Instant Replay

Bobby Gaston, supervisor of SEC football officials, said he was happy with the first-week results of the newly installed instant replay system.

``Ten games, no overturns,'' Gaston said before the Ole Miss-Memphis game. ``I'm very pleased with the fact the networks fed us as many replays as they did. We can watch a play four, five times (because of the touch activated TiVo system) before deciding whether to stop play.''

Play was stopped only once, in the final seconds of the Vanderbilt-Wake Forest game. A Wake Hail Mary pass was disputed by the Demon Deacons. The ball deflected off a Vanderbilt player and a Demon Deacon dove for the catch deep in Vandy territory. Officials ruled he trapped the ball. Replays supported the call.

The setting provided another reason instant replay is good for college football. Wake fans booed the non-catch, then waited in a hushed tone when it was announced the play was under review. It was shown several times on the Jumbotron. When the call was upheld, fans accepted it, rather than stew as they would have without benefit of replay.

Gaston said most SEC games lasted less than 3 hours, 10 minutes. Last year's average was 3:17.

``It's good that we can do replay without stopping games,'' Gaston said.

There is a misnomer about replay. When it was reported the Big Ten reviewed 43 plays, that meant 43 stoppages. Many plays were reviewed but evidence was conclusive before the next snap, negating the need to stop play.

Kentucky coach Rich Brooks was displeased that a late fumble by his quarterback was not, in his words, reviewed. Not so. Replays showed the call was correct, thus, no need for stoppage in play.

``We'll not stop a game to satisfy a coach,'' Gaston said. ``We're there to correct mistakes. He (Brooks) was the only SEC coach who didn't come to our clinic or send a representative.''

Gaston said the Kentucky-Louisville game is officiated each year by a Big Ten crew because the schools won't agree to use officials from the visiting team's conference. That's the only non-SEC series that uses a neutral crew, Gaston said.

One unnamed football official was apprehensive about replay for three reasons. He wasn't sure the technology would be sufficient, he thought it would add length to the game, and he didn't want the replay official in the press box trying to referee the game.

All three of his concerns have been answered, he said.

Gaston also had reservations. But he, too, is convinced it's good for the game - and his profession.

``If we make a mistake that affects the outcome, I'm in favor of replay,'' Gaston said. ``The official doesn't have to catch heat for two or three weeks when he makes an error (because it's corrected). Officials should accept it in that light, It's a bad thing to make a mistake and see it on TV and read about it the next two or three days in the paper.
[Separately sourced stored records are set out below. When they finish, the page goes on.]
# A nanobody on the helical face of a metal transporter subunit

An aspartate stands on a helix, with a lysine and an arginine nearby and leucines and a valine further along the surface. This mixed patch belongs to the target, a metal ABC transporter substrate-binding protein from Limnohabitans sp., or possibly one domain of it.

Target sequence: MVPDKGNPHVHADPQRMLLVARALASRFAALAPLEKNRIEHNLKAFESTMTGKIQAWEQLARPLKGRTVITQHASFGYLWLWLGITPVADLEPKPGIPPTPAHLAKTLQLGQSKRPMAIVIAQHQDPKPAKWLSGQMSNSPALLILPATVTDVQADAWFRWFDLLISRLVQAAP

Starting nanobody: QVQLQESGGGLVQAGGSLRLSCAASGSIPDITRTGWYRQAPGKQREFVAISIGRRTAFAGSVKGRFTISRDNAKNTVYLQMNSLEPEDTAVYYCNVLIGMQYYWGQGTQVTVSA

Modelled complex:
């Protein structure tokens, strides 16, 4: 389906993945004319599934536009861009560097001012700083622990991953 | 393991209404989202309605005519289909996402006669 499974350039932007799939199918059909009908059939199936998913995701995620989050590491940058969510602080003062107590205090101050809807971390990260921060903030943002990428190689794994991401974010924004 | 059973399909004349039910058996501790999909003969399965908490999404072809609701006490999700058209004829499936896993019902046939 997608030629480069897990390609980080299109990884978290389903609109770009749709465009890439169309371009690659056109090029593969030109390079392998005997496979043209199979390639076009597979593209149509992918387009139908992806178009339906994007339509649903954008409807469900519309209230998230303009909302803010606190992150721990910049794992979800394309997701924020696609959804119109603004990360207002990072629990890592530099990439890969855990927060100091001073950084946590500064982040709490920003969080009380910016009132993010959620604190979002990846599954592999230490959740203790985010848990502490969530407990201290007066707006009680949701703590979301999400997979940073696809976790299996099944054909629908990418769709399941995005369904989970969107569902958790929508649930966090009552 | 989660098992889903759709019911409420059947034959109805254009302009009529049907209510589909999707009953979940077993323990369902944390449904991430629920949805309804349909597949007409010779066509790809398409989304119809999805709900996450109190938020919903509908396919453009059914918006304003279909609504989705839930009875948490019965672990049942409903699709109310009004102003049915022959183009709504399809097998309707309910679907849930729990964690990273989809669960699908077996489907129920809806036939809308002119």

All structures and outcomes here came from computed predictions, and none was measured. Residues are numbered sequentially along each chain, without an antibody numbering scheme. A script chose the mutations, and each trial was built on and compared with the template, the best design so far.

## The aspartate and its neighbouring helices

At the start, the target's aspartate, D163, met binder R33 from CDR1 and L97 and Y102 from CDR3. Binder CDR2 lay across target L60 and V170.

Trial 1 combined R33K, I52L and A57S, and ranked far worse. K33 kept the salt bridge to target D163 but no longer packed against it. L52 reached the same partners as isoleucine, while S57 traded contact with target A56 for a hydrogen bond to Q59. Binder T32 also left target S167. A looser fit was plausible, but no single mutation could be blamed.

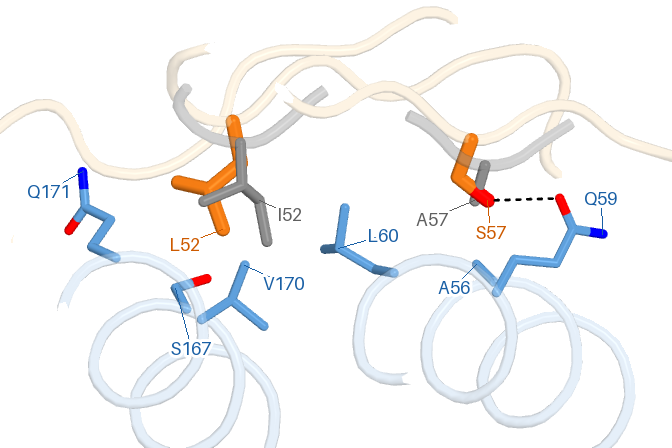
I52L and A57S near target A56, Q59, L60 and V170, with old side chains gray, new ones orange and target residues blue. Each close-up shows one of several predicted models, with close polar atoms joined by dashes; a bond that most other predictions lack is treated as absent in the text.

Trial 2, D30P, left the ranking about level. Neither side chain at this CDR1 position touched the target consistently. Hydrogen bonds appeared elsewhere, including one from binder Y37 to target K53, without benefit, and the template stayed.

That's a pretty sad time in his house.''

When the SEC experimented on reply at scrimmages conducted by Georgia and Vanderbilt, Gaston feared it wouldn't work. Each team went to a no-huddle offense. But Gaston learned the TiVo system could handle the quicker pace.

``The equipment is so fast, it's not as much of a problem as I anticipated,'' Gaston said.

* Tennessee's much-ballyhooed offensive line didn't play well against UAB.

Even though the Blazers rarely had more than seven people in the box, the Vols managed just 138 rushing yards.

Left tackle Arron Sears had the best game among the linemen. Rob Smith played well at center. First-year starter Ramon Foster at left guard was average but he did as well as right guard Cody Douglas, who as a big disappointment. Right tackle Albert Toeaina continues to struggle with run blocker; he's better as pass protection.

And fullback Cory Anderson, after the first two series, didn't block well.

While coach Phillip Fulmer applauded the line's depth during preseason, the Vols made just one substitution up front - Eric Young played several second-half snaps.

``We can't be soft inside and we can't drop passes,'' offensive coordinator Randy Sanders said.